Pirate News: Teacher-student connection stays strong even at a distance.

May 8, 2020

– Photo by Emma Weesies

Pirate News: Teacher-student connection stays strong even at a distance.

Pirate News is a service of Hart Public Schools in cooperation with Oceana County Press.

By Allison Scarbrough, Editor.

HART — Despite the challenges of distance learning due to the statewide closure of school buildings during the COVID-19 pandemic, Hart High School science teacher Amy Weesies maintains a strong connection with her students.

Weesies, affectionately called “Wee” by her students, uses her resourcefulness, energy and humor to maintain the strong bond she developed with students in the classroom.

– Photo by Emma Weesies

Wee teaches biology, Advanced Placement (AP) bio, and human anatomy and physiology — traditionally the more hands-on classes high school students take. The 22-year teaching veteran has taught at Hart for eight years.

With her daughter Emma as her videographer, Wee takes her students on brief field trips outdoors. Emma, who is a Hart High School junior, films the mini lessons called, “Into the Woods with Wee.”

Wee uses the local landscape to teach students about moss, dune grass, lichens and other things we find growing in the Oceana outdoors. She recently posted a segment about plant self-defense mechanisms, such as thorns, during which her dog Scout decided to “video bomb” the lesson.

“Leaf it up to a Lab to mess with a science geek,” she said on her post of the video. “FYI: I only do one take to keep it real each week. Here’s to plants and thorns.”

“I’m goofy,” Wee said. “I just like them to have fun while they’re learning.”

She often ventures out into the woodland on a four-wheeler, hauling her dry erase board, binder and other teaching tools.

“She has great energy,” said Hart High School Principal Brandon Bruce. “She has a great way of looking at different ways to engage kids.
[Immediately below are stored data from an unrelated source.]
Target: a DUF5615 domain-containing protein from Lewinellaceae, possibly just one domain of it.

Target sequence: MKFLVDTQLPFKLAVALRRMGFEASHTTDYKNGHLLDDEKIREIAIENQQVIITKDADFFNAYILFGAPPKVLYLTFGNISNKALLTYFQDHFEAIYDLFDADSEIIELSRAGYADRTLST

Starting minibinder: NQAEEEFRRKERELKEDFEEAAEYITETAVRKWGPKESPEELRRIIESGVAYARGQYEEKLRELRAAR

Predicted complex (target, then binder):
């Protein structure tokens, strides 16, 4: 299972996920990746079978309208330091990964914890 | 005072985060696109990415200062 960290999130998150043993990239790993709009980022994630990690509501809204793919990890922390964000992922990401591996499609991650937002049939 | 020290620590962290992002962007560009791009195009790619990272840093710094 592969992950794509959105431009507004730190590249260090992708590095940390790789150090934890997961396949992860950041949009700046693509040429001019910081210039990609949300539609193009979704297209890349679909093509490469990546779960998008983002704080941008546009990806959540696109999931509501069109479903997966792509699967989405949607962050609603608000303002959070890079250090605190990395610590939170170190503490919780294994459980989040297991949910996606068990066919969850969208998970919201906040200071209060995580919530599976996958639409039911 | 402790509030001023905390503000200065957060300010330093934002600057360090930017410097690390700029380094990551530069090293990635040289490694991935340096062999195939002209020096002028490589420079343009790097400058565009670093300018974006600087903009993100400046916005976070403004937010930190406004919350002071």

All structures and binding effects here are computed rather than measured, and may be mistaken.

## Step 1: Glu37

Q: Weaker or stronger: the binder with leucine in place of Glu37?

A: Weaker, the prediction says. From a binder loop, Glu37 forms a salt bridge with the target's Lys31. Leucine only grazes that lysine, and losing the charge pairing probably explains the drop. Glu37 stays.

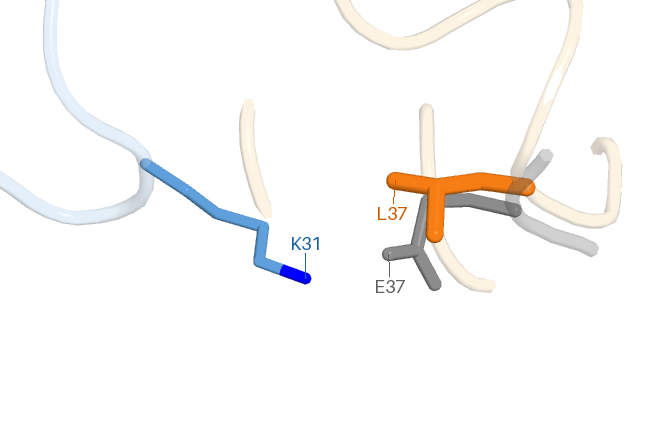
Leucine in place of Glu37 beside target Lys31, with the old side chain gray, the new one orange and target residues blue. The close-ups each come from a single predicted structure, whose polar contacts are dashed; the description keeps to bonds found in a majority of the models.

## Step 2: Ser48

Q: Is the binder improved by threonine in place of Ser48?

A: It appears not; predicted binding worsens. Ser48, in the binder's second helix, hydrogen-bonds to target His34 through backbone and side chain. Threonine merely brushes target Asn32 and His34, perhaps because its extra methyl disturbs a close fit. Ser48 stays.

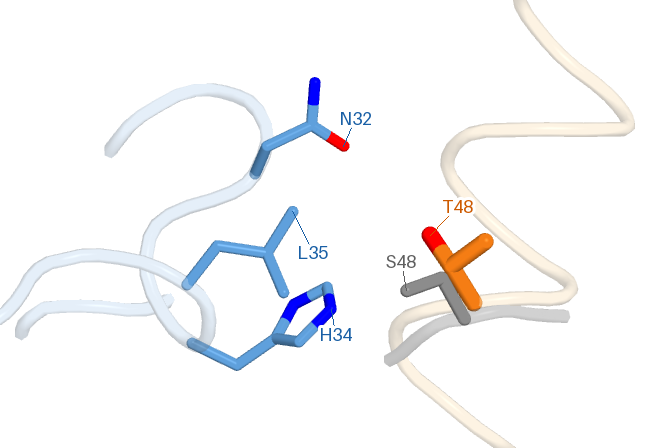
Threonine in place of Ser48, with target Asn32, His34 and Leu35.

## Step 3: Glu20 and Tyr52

She has their engagement and is able to maintain it. Her teaching is top-notch, and she does a phenomenal job.”

During normal classroom instruction, Wee has frequent outdoor lessons. “She uses the outdoors as much as possible. It gets kids active,” Bruce said.

Since the school closure occurred two months ago, Bruce has been routinely meeting with his department heads including Wee, who chairs the science department. “We’re seeing a decline in engagement overall. We’re trying everything possible to keep kids engaged.”

That everyday teacher-student connection was suddenly “taken away,” Bruce said.

Google Hangout sessions are a useful tool Hart teachers are using to maintain student connections. Discussions are not just focused on academics. Kids and teachers discuss life in general, particularly the hardships they face amidst the pandemic.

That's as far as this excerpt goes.